Mueller’s prosecutors have already said in court that they were exploring whether Manafort acted as a possible bridge between the Trump campaign and Russians planning on trying to subvert the 2016 presidential election.

Manafort and Trump’s son-in-law, Jared Kushner, were famously present at a Trump Tower meeting in the summer of 2016, arranged by Donald Trump Jr., in which a group of Russians offered the trio compromising information on Hillary Clinton. The president later dictated a misleading press release about the nature of the meeting in response to a New York Times inquiry about it.
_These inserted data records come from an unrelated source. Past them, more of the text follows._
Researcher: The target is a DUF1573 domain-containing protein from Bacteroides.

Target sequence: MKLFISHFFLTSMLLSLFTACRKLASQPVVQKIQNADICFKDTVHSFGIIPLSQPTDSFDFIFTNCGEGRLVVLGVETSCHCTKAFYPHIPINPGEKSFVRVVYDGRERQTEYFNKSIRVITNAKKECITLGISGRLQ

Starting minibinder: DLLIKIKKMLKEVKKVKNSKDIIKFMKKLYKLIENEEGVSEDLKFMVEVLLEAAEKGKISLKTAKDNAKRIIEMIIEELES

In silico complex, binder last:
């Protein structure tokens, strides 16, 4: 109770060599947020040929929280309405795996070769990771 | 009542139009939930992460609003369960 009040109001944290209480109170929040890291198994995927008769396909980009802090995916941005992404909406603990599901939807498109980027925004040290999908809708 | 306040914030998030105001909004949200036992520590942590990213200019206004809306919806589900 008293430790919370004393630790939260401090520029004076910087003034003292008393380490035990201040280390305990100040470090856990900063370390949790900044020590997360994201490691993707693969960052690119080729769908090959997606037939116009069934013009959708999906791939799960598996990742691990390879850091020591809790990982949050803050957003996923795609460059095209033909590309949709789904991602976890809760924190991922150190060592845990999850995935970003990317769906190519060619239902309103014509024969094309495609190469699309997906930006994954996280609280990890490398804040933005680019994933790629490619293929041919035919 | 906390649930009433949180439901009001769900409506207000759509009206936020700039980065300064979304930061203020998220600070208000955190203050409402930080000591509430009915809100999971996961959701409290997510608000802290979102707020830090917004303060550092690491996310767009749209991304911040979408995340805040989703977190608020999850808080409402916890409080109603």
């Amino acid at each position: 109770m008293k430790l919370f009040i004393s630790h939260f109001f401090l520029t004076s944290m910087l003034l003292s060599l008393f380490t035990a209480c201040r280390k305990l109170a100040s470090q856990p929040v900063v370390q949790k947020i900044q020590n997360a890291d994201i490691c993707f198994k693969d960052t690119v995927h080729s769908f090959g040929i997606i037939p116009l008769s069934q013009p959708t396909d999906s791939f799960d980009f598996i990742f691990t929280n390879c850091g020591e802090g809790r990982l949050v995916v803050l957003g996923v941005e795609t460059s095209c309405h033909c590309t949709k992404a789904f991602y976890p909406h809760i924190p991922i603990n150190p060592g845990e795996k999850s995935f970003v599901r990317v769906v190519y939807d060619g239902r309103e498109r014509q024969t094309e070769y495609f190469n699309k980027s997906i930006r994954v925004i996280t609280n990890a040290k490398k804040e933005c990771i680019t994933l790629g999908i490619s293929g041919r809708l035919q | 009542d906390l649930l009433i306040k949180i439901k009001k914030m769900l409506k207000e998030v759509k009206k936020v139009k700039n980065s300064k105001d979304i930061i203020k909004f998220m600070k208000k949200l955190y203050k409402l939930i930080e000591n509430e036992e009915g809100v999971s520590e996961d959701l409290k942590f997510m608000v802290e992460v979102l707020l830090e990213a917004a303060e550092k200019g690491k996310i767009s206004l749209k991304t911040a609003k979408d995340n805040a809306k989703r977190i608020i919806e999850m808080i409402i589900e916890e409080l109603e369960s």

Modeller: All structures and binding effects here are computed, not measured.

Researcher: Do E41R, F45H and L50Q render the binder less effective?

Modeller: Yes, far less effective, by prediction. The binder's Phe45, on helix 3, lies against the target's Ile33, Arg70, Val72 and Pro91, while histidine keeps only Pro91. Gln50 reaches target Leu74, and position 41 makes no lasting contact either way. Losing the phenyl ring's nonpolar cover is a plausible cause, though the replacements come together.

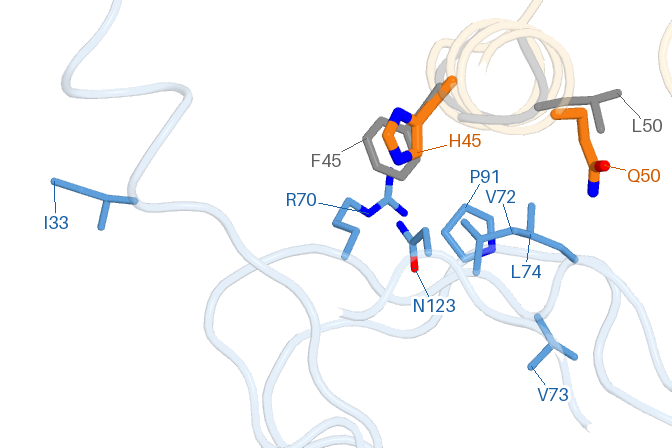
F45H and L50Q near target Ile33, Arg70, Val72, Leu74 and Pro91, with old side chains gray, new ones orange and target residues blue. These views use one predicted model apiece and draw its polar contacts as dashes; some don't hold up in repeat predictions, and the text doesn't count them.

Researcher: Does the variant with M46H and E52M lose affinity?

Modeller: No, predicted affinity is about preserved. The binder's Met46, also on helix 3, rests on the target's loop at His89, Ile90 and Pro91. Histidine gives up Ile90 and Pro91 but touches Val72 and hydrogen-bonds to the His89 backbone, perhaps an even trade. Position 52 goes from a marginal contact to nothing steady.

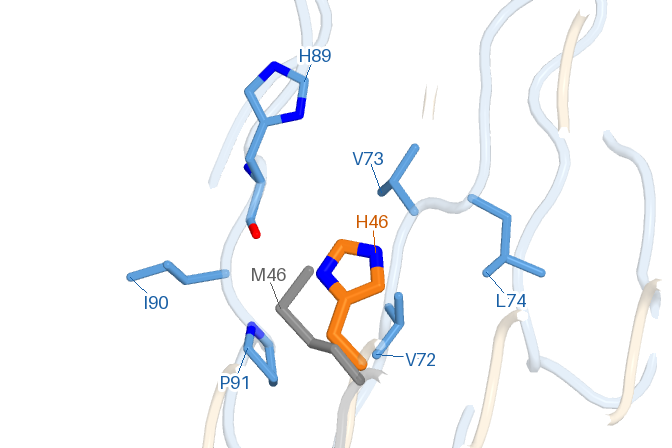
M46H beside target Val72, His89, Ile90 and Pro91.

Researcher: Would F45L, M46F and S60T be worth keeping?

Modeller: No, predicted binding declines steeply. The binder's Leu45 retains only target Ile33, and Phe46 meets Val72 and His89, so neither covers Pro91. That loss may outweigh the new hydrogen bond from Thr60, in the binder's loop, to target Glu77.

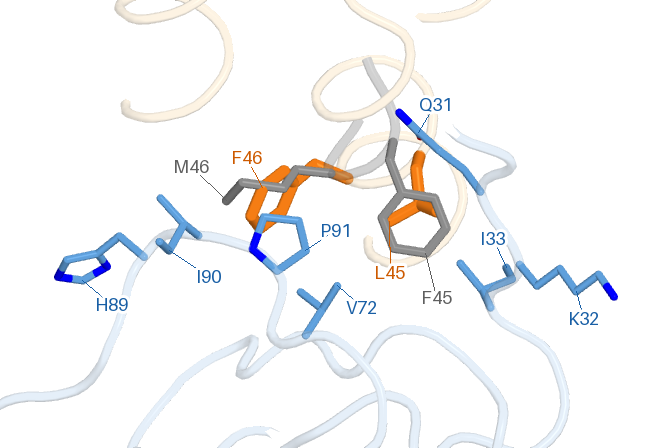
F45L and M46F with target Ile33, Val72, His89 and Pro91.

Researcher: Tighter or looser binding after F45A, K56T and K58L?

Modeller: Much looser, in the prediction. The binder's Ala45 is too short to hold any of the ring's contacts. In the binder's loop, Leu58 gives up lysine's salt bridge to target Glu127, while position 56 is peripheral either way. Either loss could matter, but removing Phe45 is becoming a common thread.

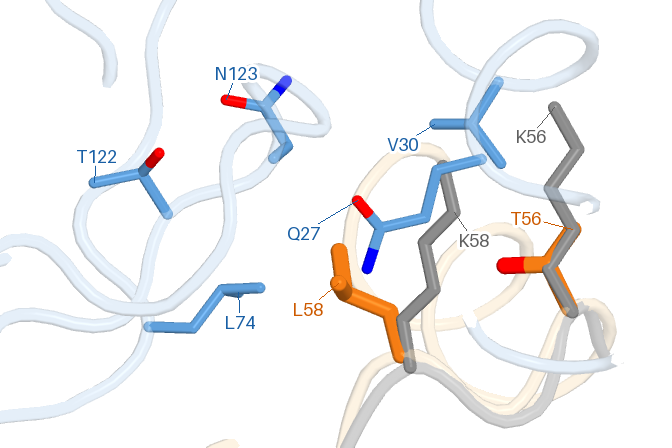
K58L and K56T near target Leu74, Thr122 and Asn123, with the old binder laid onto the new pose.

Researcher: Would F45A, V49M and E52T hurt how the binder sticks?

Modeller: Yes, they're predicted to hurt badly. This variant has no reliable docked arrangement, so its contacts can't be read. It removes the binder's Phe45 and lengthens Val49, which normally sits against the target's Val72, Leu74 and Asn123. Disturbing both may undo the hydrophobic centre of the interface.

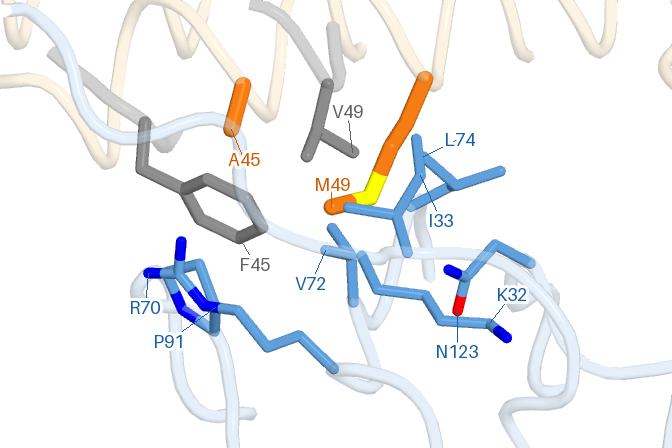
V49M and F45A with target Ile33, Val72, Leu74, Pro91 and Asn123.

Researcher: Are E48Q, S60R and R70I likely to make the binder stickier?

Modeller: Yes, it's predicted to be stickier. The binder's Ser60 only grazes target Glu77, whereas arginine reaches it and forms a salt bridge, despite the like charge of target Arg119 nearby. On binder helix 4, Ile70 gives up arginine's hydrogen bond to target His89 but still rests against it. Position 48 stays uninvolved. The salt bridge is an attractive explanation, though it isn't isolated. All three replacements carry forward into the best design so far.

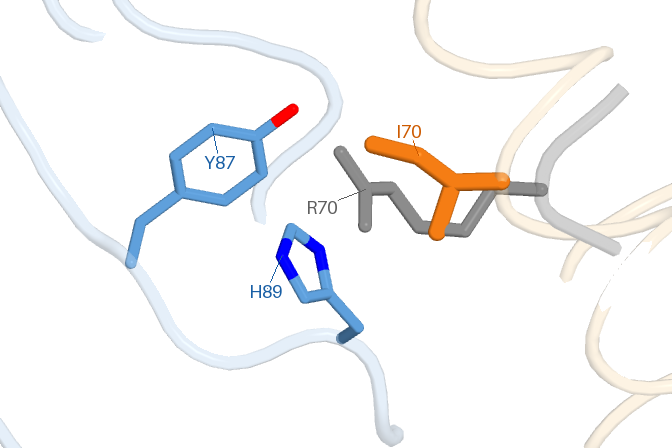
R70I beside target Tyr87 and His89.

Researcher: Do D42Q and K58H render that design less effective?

It’s unclear what exactly motivated Manafort to begin lying to Mueller’s team so soon after he struck a plea agreement. Perhaps he is gambling on Trump pardoning him. But surely Manafort recognizes a kindred spirit in Trump and knows that the president is just as likely to throw him under the bus as extend a helping hand? Perhaps he is looking over his shoulder at some of the enemies he made in Ukraine and within the rough-and-tumble world of the Russian oligarchy — and is watching his family’s back? Perhaps fear of those sorts of reprisals — and a failure to realize that Mueller’s team would be probing that part of his business life as well as his intersections with Trump — led him to dissemble? Or perhaps, like the president, he’s a serial fabulist and can’t help himself. 

Regardless, things came to a head in recent weeks with Manafort and Mueller’s team, and the president seems to have been well aware of that — as he is also aware of the vise Mueller is tightening around old allies and advisers like Roger Stone. All of that may well explain Trump’s recent, rabid round of tweeting and why he moved so quickly after the midterms to try to assert control at the Justice Department.

This column does not necessarily reflect the opinion of the editorial board or Bloomberg LP and its owners.

Timothy L. O’Brien is the executive editor of Bloomberg Opinion. He has been an editor and writer for the New York Times, the Wall Street Journal, HuffPost and Talk magazine. His books include “TrumpNation: The Art of Being The Donald.”